WORK TO COMPLETE »
For this exercise, restate word for word only the lines from the first line of the data to the line containing "Here is the".

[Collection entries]
-------
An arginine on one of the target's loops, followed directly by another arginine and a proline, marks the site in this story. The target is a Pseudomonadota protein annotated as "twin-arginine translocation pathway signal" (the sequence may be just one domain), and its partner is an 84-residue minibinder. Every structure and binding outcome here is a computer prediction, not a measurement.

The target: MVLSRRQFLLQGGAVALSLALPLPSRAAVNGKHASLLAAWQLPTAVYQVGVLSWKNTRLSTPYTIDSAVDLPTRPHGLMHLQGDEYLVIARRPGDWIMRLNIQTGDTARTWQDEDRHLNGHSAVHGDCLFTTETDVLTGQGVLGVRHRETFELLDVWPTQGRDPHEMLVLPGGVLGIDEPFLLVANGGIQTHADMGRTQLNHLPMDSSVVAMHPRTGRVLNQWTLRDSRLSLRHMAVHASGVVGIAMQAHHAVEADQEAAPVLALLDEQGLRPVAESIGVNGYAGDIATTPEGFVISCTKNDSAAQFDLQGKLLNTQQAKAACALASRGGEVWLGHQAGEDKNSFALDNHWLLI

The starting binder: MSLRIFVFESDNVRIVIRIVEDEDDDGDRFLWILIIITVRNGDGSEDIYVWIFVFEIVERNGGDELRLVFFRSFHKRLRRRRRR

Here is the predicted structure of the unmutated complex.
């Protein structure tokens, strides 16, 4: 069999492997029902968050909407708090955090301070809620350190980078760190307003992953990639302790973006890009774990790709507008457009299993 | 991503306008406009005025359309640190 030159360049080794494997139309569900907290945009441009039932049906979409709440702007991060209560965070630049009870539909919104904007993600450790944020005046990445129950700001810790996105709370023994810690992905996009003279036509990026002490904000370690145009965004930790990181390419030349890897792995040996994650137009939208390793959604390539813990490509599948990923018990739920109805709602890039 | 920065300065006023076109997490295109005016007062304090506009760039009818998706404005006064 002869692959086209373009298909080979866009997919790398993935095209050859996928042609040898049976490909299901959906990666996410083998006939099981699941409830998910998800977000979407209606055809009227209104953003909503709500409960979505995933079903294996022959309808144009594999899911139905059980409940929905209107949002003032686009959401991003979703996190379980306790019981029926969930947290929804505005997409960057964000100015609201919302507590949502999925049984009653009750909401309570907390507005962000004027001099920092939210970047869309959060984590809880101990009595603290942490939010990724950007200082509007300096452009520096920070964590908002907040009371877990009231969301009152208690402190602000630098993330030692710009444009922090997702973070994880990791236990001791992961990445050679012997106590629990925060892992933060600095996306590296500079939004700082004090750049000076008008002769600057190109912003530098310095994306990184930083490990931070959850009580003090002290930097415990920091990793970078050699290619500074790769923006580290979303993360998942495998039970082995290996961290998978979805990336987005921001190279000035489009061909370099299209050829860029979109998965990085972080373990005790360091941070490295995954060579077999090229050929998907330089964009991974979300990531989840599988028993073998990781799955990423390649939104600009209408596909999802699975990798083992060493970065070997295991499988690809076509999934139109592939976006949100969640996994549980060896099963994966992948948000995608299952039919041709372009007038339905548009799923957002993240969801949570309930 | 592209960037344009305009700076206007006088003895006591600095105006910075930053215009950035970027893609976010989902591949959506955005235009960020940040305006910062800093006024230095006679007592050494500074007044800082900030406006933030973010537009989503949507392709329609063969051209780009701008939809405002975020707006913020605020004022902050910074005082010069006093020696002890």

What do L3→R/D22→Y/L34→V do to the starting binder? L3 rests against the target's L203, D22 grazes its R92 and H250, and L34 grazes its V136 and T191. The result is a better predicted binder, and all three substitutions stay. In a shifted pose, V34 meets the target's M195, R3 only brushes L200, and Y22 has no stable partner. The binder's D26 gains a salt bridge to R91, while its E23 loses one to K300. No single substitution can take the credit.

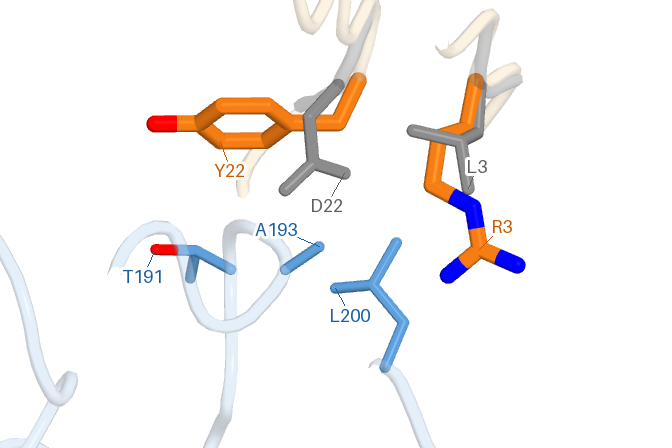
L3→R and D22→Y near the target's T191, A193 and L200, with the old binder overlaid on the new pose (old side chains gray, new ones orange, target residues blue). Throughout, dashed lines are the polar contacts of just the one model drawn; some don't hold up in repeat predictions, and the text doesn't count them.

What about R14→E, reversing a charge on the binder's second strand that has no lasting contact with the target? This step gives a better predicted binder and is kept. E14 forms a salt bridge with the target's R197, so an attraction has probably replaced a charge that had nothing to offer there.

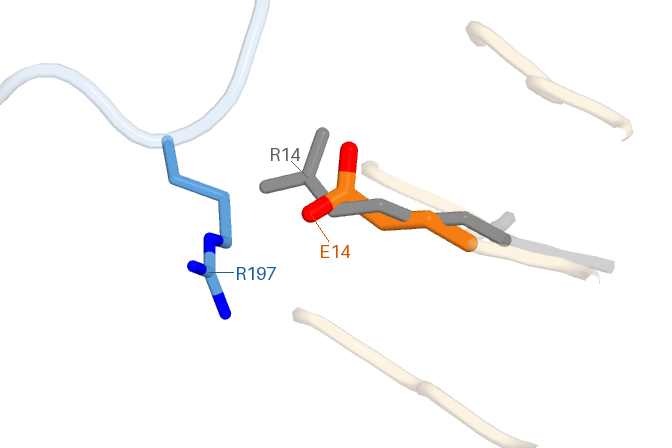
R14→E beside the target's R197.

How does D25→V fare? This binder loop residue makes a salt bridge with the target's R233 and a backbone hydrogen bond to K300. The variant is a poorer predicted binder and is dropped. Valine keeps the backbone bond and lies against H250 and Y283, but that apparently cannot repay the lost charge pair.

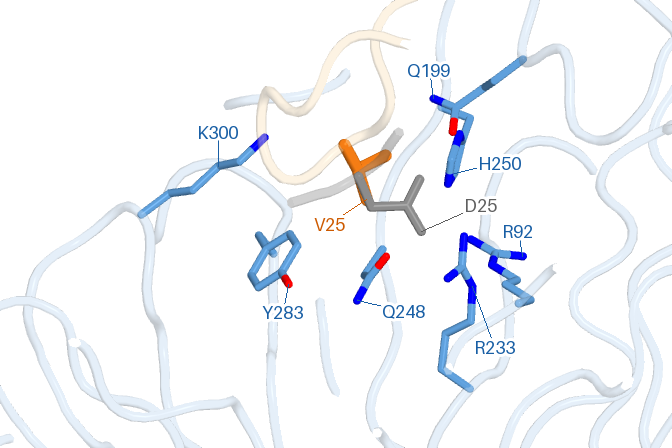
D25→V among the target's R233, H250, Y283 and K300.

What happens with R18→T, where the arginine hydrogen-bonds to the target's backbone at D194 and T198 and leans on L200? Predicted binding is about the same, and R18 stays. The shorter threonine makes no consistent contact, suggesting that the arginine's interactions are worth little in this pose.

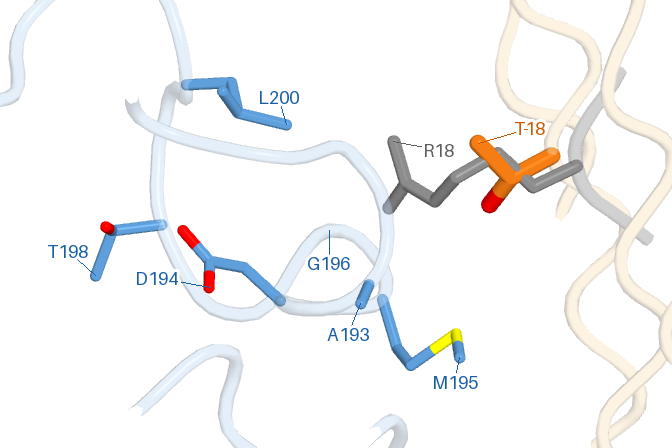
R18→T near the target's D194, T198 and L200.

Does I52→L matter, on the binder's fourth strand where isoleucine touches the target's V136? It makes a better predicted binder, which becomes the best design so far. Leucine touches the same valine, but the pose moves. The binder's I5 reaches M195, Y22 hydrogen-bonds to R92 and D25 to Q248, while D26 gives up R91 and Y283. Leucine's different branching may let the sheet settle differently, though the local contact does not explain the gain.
-------
TASK OUTPUT »
An arginine on one of the target's loops, followed directly by another arginine and a proline, marks the site in this story. The target is a Pseudomonadota protein annotated as "twin-arginine translocation pathway signal" (the sequence may be just one domain), and its partner is an 84-residue minibinder. Every structure and binding outcome here is a computer prediction, not a measurement.

The target: MVLSRRQFLLQGGAVALSLALPLPSRAAVNGKHASLLAAWQLPTAVYQVGVLSWKNTRLSTPYTIDSAVDLPTRPHGLMHLQGDEYLVIARRPGDWIMRLNIQTGDTARTWQDEDRHLNGHSAVHGDCLFTTETDVLTGQGVLGVRHRETFELLDVWPTQGRDPHEMLVLPGGVLGIDEPFLLVANGGIQTHADMGRTQLNHLPMDSSVVAMHPRTGRVLNQWTLRDSRLSLRHMAVHASGVVGIAMQAHHAVEADQEAAPVLALLDEQGLRPVAESIGVNGYAGDIATTPEGFVISCTKNDSAAQFDLQGKLLNTQQAKAACALASRGGEVWLGHQAGEDKNSFALDNHWLLI

The starting binder: MSLRIFVFESDNVRIVIRIVEDEDDDGDRFLWILIIITVRNGDGSEDIYVWIFVFEIVERNGGDELRLVFFRSFHKRLRRRRRR

Here is the predicted structure of the unmutated complex.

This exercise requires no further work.